Gen Zia-ul-Haq set up an elaborate network to encourage separatism within India and laid special stress on creating a Hindu-Sikh communal divide in Punjab, in much the same manner as Jinnah had sought to sow doubts in the mind of Master Tara Singh. Such efforts failed the primarily because Hindus and Sikhs alike saw through Pakistan’s game-plans. The ISI effort to “bleed” India in Jammu and Kashmir is a continuation of policies that Pakistan has followed since its birth. It is shocking when Indians, who should know better, extol Jinnah’s “virtues”. His culpability in the communal holocaust he unleashed by his call for “Direct Action” cannot be condoned.

In his book, “The Shadow of the Great Game — The Untold Story of Partition”, former diplomat Narendra Singh Sarila has revealed that well before the Cabinet Mission arrived in India in 1946 two successive British Viceroys, Lord Linlithgow and Lord Wavell, had decided to partition India by creating a Muslim-majority state in its northwest, bordering Iran, Afghanistan and Sinkiang, in order to protect British interests in the oil-rich Persian Gulf. Mohammad Ali Jinnah was coopted to further this British objective around 1939.

Jinnah’s efforts to impose Urdu as Pakistan’s sole national language sowed the seeds of Bangladeshi separatism and of Pakistan’s disintegration in 1971. His assumption of office as an unelected Executive Head of State, who presided over the Cabinet, led to his successors arbitrarily dismissing Prime Ministers and staging a takeover of Pakistan by a military-dominated feudal elite — a malady the country suffers from even today.

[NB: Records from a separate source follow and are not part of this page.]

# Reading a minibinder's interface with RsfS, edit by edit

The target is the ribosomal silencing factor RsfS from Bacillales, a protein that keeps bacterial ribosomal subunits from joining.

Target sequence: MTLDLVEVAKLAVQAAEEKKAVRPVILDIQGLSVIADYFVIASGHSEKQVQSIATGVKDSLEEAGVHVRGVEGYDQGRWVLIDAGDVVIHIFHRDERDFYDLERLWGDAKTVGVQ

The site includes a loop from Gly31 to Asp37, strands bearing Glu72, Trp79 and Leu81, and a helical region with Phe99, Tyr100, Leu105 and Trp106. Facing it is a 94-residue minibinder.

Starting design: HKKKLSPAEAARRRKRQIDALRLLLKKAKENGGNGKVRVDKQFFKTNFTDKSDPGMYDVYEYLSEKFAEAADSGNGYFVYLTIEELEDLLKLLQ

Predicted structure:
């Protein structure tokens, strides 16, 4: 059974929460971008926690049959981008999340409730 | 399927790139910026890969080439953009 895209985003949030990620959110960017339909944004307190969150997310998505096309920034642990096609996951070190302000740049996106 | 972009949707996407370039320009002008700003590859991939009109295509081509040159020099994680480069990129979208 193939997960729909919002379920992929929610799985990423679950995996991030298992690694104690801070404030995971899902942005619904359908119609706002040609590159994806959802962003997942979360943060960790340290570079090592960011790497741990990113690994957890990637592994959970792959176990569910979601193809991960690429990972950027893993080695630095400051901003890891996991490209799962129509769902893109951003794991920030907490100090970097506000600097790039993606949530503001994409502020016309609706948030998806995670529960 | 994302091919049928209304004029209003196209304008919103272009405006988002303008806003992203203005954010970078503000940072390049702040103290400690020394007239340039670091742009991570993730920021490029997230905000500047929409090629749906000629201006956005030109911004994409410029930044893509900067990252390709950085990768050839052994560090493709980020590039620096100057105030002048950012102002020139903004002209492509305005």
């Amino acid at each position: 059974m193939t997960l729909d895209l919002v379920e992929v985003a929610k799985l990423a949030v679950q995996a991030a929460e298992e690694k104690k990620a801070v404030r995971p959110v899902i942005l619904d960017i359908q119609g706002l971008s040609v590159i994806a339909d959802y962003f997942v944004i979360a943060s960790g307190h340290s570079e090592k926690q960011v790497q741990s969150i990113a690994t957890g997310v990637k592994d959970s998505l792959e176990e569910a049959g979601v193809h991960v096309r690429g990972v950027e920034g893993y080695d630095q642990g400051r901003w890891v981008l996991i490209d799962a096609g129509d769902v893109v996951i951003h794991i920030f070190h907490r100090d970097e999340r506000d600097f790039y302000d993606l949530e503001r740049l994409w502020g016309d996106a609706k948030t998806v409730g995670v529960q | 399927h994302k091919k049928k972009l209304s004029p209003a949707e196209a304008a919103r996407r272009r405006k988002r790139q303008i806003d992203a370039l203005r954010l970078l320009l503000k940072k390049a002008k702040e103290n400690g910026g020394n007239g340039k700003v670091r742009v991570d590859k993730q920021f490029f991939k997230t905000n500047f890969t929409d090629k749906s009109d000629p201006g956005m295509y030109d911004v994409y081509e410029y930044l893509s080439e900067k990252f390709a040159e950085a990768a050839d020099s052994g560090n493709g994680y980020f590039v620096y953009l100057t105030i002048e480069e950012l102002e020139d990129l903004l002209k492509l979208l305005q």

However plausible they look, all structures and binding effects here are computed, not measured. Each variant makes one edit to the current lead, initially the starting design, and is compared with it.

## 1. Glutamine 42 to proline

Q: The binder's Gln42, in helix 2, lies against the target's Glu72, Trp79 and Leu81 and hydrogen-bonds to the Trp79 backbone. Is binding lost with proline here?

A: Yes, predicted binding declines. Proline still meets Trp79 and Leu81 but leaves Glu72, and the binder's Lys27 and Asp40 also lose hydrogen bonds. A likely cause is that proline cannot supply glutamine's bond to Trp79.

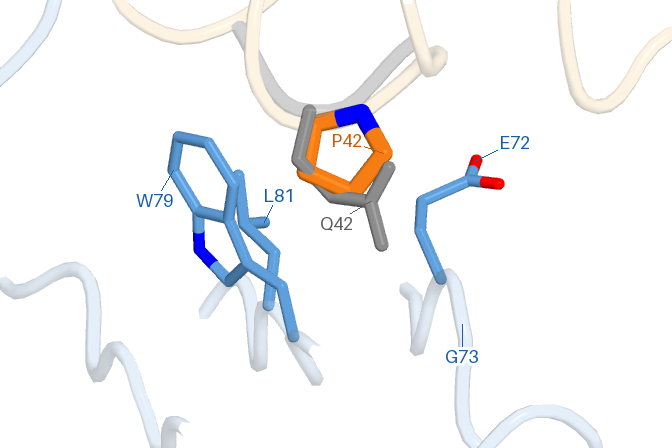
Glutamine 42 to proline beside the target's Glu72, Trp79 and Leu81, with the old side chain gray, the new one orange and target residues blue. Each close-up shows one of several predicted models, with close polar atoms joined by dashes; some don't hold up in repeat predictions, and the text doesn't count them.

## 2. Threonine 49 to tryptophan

The statesmanlike visit of Prime Minister Atal Bihari Vajpayee to the “Minar-e-Pakistan” in Lahore signalled that India had no intention of reversing Partition and that it wishes the people of Pakistan well. The challenges that Pakistan’s establishment poses will be overcome when the values of secularism, pluralism and inclusive democratic development are established as being more enduring than the fantasies of nationhood based exclusively on religion, which Jinnah propounded, or the hate and bigotry of Hafiz Mohammed Saeed. Banning books whose contents many may find objectionable is not the way to deal with such challenges.